As deadly clashes escalated and spread along the Thailand–Cambodia border starting 24 July, ASEAN again confronts a crisis that shows up its institutional limitations. What began as a localised dispute over troop movements near ancient temples has escalated into a full-blown conflict, with over 30 lives lost, tens of thousands displaced on both sides of the border, and both governments trading accusations of aggression.
Thus far, ASEAN has done what it often does in initial phases of intra-regional conflict: nothing. There has been no official statement by the grouping although Malaysia’s Prime Minister Anwar Ibrahim has reportedly spoken with Cambodia’s Prime Minister (PM) Hun Manet and Thailand’s acting premier Phumtham Wechayachai and will today host ceasefire talks in Kuala Lumpur. Notably, US officials are present to support the dialogue and China is also participating, underscoring growing international concern and the high stakes involved. Yet ASEAN remains paralysed by its founding principles of non-interference and consensus, and even a basic statement calling for restraint is unlikely, as it would require all ten members to agree on its wording.
ASEAN does have limited tools at its disposal. The Treaty of Amity and Cooperation (TAC) — which embodies universal principles of coexistence and friendly cooperation — includes a High Council designed for mediation, conciliation, and inquiry. However, that mechanism has never been activated: not for Myanmar, nor during earlier Thai-Cambodian clashes over the disputed Preah Vihear temple in 2008–2011, and not now. Again, this is because ASEAN operates by political consensus, not institutional autonomy. Without a mandate from all ten member states, ASEAN cannot act, no matter how urgent the crisis.
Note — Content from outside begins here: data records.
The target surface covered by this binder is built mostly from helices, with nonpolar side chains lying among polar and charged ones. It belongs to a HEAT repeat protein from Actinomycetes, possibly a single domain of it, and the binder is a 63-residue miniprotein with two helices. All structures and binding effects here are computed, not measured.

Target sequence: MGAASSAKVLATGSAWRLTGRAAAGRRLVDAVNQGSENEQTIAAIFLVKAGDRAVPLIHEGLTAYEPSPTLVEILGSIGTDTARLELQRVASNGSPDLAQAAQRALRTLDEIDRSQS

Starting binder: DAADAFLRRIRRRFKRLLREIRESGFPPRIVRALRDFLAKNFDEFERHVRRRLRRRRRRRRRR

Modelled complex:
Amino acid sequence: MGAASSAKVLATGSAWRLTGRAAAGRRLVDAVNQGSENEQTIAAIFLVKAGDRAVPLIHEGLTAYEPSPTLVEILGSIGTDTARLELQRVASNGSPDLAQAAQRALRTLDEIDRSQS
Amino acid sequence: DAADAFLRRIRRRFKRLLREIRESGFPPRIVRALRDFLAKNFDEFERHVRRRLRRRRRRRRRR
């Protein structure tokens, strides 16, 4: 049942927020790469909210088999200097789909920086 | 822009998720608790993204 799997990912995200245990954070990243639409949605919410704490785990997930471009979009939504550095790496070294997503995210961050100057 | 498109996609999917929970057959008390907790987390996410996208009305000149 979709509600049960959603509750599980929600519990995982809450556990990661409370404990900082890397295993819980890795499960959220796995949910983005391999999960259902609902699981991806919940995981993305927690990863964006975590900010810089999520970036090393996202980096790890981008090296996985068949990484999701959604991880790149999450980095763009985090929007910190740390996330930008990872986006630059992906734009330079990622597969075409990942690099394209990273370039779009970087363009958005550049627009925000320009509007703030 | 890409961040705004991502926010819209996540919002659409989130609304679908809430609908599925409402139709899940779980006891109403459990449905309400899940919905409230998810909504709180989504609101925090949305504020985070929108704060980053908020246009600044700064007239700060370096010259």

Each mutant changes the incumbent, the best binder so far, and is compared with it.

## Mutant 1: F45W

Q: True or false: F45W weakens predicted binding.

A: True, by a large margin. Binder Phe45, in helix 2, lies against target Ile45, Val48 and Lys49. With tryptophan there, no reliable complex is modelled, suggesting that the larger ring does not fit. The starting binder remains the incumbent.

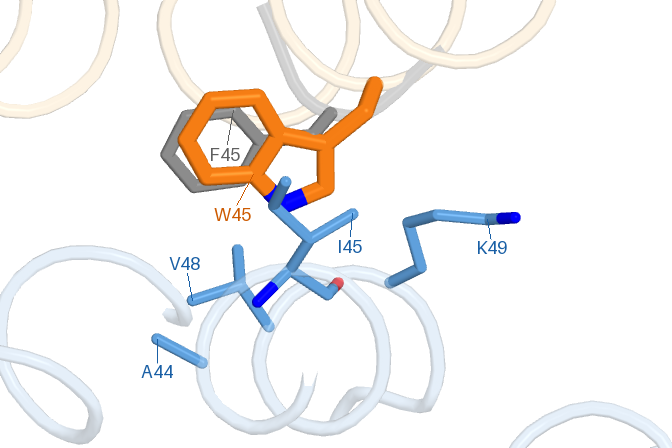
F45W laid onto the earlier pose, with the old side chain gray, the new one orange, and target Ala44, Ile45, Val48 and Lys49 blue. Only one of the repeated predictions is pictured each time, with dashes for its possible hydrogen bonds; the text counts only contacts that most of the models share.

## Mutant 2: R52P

This continued inaction, when two member states are on the brink of war, may render the TAC not just dormant but dangerously close to irrelevance.
The latest conflict shows how fragile ASEAN’s peace framework is. Informal norms and quiet diplomacy are no match for member states trading artillery fire. Worse, ASEAN’s inaction is now a pattern, not an exception. For years, the bloc has failed to produce meaningful results in addressing the Myanmar crisis, despite countless high-level meetings, the “Five-Point Consensus” and statements, and the appointment of multiple envoys. On the South China Sea, it remains divided, with no unified position or credible mechanism to deter grey-zone coercion or militarisation. In all these cases, the gap between ASEAN’s rhetoric and its reality continues to widen.
Public confidence in ASEAN is slipping. According to ISEAS – Yusof Ishak Institute’s State of Southeast Asia 2025 Survey, 35 per cent of respondents across the region believe ASEAN is “too slow and ineffective” in dealing with fast-moving challenges, and risks becoming irrelevant.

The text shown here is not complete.